- _BRIEF_:
Using the listing below, copy exactly each line from the one that has "## Round 6: S31Y+T106D" through the one that has "## Round 7: S52R+L112P"; omit the pictures.

- _EXCERPTED RECORDS_:
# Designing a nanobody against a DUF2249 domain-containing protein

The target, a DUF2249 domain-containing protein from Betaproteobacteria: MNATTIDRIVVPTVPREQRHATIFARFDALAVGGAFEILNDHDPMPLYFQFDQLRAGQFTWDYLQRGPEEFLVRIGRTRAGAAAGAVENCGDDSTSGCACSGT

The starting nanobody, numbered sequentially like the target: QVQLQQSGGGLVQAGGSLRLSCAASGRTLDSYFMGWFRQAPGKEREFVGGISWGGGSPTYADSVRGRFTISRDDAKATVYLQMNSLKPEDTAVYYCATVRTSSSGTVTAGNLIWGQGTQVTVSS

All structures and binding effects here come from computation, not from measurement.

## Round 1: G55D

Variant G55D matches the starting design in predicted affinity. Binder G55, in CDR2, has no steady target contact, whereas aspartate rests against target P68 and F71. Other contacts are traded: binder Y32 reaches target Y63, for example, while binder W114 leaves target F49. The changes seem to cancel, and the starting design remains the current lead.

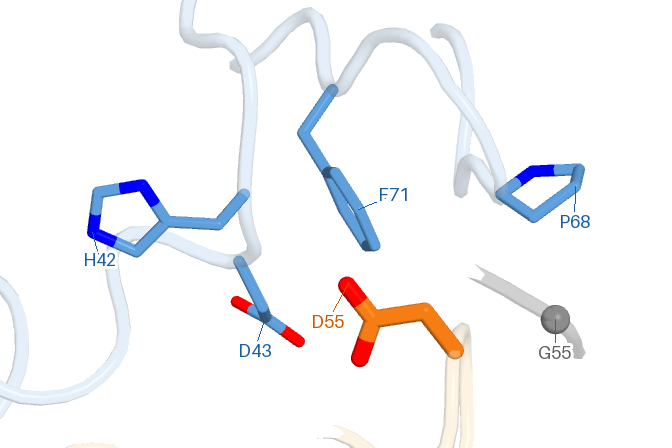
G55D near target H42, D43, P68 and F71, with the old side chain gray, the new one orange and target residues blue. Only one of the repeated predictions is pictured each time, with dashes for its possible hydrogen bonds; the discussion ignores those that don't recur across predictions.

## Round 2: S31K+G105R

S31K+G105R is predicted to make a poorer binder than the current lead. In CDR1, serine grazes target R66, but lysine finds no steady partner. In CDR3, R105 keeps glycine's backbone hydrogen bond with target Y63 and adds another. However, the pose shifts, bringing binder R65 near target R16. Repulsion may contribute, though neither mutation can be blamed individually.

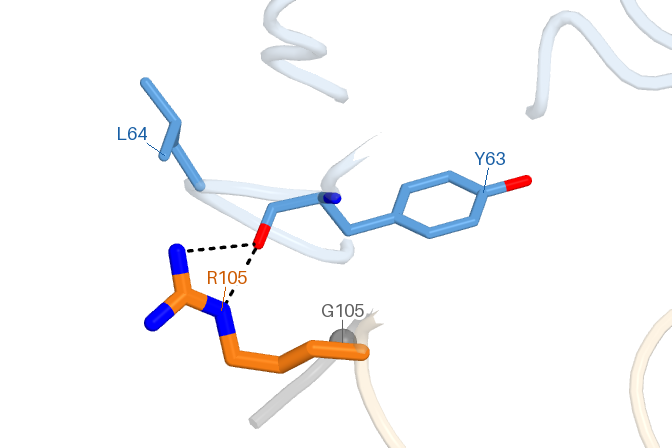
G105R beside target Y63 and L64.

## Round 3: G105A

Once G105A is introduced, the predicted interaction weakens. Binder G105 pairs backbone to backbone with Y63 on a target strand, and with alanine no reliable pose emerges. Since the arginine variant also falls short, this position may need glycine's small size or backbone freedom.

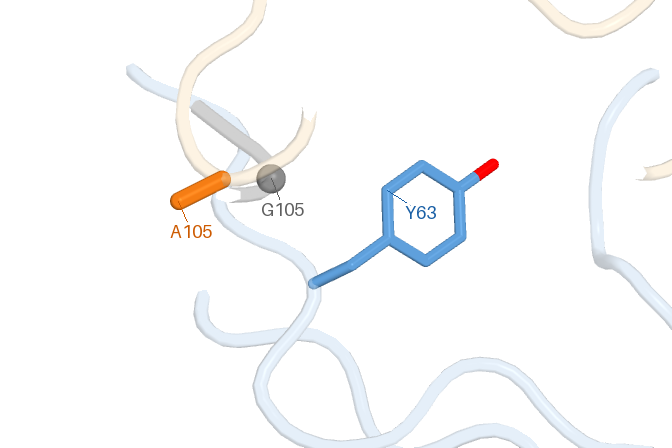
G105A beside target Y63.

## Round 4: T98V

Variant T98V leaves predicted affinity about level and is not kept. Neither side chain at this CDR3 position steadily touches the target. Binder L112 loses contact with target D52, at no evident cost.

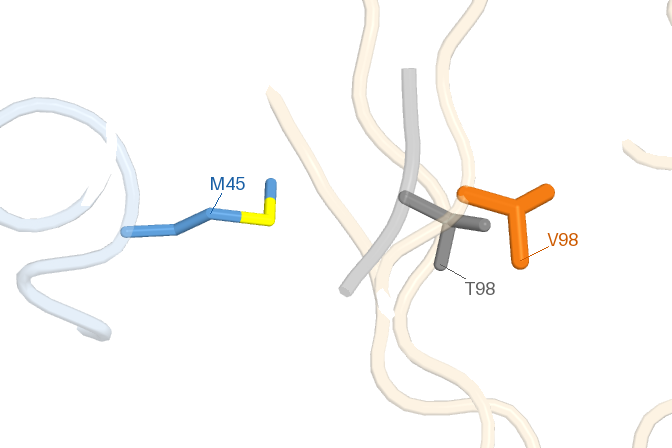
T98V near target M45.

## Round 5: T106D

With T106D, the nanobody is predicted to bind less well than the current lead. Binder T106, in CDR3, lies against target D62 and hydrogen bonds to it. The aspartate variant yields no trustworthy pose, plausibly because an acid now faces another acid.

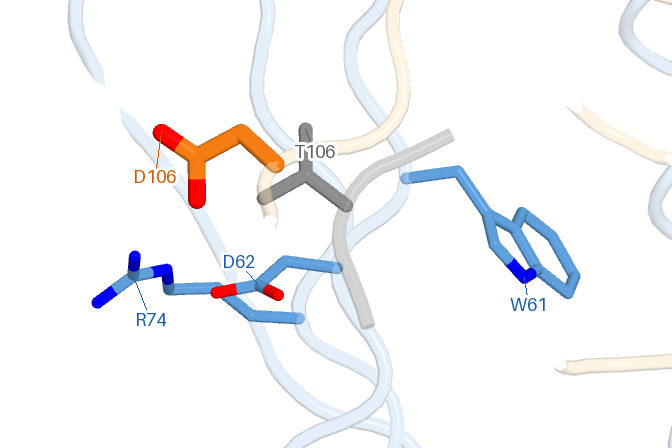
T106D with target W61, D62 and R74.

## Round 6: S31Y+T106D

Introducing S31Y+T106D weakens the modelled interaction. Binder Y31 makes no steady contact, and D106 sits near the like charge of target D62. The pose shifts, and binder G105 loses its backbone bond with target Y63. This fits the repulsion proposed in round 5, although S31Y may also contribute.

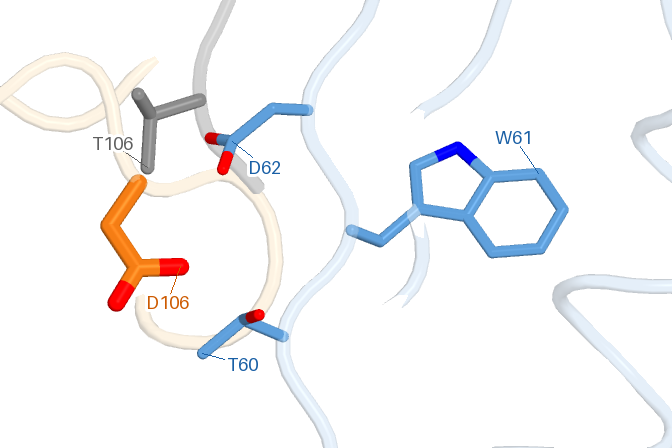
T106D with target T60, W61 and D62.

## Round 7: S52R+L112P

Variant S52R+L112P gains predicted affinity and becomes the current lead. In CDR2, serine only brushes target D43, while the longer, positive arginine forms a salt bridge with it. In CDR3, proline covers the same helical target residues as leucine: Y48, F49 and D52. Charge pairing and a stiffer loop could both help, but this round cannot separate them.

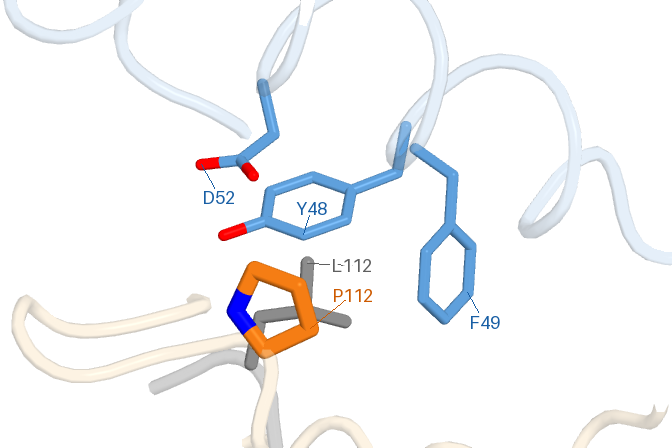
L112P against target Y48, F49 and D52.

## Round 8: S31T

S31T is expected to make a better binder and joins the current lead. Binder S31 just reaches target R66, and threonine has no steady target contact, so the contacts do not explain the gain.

- _ANSWER FOR THE TASK_:
## Round 6: S31Y+T106D

Introducing S31Y+T106D weakens the modelled interaction. Binder Y31 makes no steady contact, and D106 sits near the like charge of target D62. The pose shifts, and binder G105 loses its backbone bond with target Y63. This fits the repulsion proposed in round 5, although S31Y may also contribute.

T106D with target T60, W61 and D62.

## Round 7: S52R+L112P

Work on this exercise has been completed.